*** Opening The data ***

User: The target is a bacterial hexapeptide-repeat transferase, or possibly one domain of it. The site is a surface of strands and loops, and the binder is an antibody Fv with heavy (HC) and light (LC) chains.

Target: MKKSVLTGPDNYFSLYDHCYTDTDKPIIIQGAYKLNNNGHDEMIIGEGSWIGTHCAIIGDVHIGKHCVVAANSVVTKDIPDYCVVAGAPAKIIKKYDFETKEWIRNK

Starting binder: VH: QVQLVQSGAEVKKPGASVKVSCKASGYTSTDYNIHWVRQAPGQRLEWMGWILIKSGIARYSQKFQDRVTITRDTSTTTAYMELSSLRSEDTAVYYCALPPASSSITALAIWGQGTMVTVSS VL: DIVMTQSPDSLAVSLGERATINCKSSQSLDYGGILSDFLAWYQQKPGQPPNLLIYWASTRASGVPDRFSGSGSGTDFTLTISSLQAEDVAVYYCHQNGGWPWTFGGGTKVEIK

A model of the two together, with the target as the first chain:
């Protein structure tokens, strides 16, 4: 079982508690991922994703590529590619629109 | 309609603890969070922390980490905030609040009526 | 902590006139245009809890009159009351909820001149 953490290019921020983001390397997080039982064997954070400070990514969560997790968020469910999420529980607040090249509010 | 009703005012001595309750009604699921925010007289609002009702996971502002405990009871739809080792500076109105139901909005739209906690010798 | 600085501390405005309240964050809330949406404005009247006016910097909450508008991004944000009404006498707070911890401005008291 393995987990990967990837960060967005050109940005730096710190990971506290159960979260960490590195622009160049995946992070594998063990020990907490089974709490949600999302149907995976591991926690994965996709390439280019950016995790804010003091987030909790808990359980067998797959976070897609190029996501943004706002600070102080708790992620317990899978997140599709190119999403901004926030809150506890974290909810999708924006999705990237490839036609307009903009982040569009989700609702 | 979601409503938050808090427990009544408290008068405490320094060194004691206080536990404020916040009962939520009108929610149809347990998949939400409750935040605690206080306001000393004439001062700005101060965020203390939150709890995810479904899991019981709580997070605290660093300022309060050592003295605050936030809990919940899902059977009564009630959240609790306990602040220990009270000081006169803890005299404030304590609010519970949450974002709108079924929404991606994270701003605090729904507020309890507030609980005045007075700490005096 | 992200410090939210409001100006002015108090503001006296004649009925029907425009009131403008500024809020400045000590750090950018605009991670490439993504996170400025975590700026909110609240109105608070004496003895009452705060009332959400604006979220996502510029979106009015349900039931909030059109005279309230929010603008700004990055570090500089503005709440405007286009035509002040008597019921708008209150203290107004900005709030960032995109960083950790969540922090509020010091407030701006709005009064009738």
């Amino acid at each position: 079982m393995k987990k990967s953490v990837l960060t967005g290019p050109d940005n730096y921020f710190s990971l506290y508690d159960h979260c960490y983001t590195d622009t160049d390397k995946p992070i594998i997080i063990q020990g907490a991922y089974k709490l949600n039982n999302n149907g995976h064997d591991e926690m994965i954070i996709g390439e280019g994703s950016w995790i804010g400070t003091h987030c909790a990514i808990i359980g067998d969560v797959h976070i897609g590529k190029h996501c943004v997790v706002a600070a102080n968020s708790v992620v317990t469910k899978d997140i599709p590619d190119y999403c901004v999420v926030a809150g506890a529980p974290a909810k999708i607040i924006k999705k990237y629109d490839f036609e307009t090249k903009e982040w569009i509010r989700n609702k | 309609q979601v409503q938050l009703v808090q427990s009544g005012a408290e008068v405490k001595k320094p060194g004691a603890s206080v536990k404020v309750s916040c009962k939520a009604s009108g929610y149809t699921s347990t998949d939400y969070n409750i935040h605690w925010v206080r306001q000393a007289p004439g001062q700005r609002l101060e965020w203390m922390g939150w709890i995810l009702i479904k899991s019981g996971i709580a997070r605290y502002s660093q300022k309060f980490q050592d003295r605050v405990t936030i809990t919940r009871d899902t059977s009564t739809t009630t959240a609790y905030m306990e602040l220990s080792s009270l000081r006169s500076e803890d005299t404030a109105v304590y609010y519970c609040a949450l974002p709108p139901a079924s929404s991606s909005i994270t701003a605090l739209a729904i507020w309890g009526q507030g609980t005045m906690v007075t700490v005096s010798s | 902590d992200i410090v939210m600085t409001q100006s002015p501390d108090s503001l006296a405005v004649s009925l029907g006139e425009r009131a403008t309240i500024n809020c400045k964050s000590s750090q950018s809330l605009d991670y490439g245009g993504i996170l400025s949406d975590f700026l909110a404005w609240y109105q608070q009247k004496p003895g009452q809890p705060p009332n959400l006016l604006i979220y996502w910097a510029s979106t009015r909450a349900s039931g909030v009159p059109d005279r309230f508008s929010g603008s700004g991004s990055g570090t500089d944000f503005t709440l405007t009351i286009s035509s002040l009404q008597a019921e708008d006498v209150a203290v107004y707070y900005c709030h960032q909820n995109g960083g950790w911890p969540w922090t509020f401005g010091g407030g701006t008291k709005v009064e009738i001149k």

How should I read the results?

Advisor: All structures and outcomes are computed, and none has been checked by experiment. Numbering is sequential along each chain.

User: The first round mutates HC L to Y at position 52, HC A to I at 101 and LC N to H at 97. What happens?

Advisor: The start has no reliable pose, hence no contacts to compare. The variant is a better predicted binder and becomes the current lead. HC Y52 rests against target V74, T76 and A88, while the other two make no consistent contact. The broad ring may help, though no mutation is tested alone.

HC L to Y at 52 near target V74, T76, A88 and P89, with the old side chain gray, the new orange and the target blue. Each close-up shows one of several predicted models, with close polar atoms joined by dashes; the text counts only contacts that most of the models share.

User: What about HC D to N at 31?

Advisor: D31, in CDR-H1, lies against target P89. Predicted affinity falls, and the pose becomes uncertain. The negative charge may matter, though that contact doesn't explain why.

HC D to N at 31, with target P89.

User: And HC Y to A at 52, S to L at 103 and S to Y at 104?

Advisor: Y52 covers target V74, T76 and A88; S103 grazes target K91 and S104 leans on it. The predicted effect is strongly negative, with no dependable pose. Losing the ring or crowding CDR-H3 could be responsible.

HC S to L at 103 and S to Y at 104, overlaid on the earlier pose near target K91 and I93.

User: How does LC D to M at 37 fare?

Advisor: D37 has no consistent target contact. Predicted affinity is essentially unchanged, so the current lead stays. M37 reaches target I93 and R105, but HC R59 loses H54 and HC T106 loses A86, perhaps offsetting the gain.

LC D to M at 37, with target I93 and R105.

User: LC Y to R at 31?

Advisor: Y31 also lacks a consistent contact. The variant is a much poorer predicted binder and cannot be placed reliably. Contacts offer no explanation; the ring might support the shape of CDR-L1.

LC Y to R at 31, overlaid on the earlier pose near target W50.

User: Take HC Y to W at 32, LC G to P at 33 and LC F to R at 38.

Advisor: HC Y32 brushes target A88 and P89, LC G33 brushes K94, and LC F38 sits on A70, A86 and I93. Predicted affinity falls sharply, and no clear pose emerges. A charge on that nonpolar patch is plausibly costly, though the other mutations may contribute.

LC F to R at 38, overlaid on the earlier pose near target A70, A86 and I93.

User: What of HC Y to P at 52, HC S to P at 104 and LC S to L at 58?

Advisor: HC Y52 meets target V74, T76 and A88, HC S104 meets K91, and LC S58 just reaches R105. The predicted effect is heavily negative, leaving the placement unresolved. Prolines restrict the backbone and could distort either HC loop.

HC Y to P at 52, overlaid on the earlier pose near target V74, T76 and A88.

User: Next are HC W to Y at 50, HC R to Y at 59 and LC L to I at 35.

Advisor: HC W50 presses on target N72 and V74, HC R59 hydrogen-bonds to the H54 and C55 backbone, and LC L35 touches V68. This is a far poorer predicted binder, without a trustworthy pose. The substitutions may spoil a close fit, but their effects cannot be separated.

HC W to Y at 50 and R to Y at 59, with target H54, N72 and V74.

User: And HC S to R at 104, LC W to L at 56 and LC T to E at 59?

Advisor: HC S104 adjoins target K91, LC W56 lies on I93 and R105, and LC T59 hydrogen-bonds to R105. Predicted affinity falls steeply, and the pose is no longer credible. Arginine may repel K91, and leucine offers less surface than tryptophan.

*** Closing The data ***

■ What to do
Copy out every line from the data above in which the word "overlaid" occurs.

■ Answer section
HC S to L at 103 and S to Y at 104, overlaid on the earlier pose near target K91 and I93.
LC Y to R at 31, overlaid on the earlier pose near target W50.
LC F to R at 38, overlaid on the earlier pose near target A70, A86 and I93.
HC Y to P at 52, overlaid on the earlier pose near target V74, T76 and A88.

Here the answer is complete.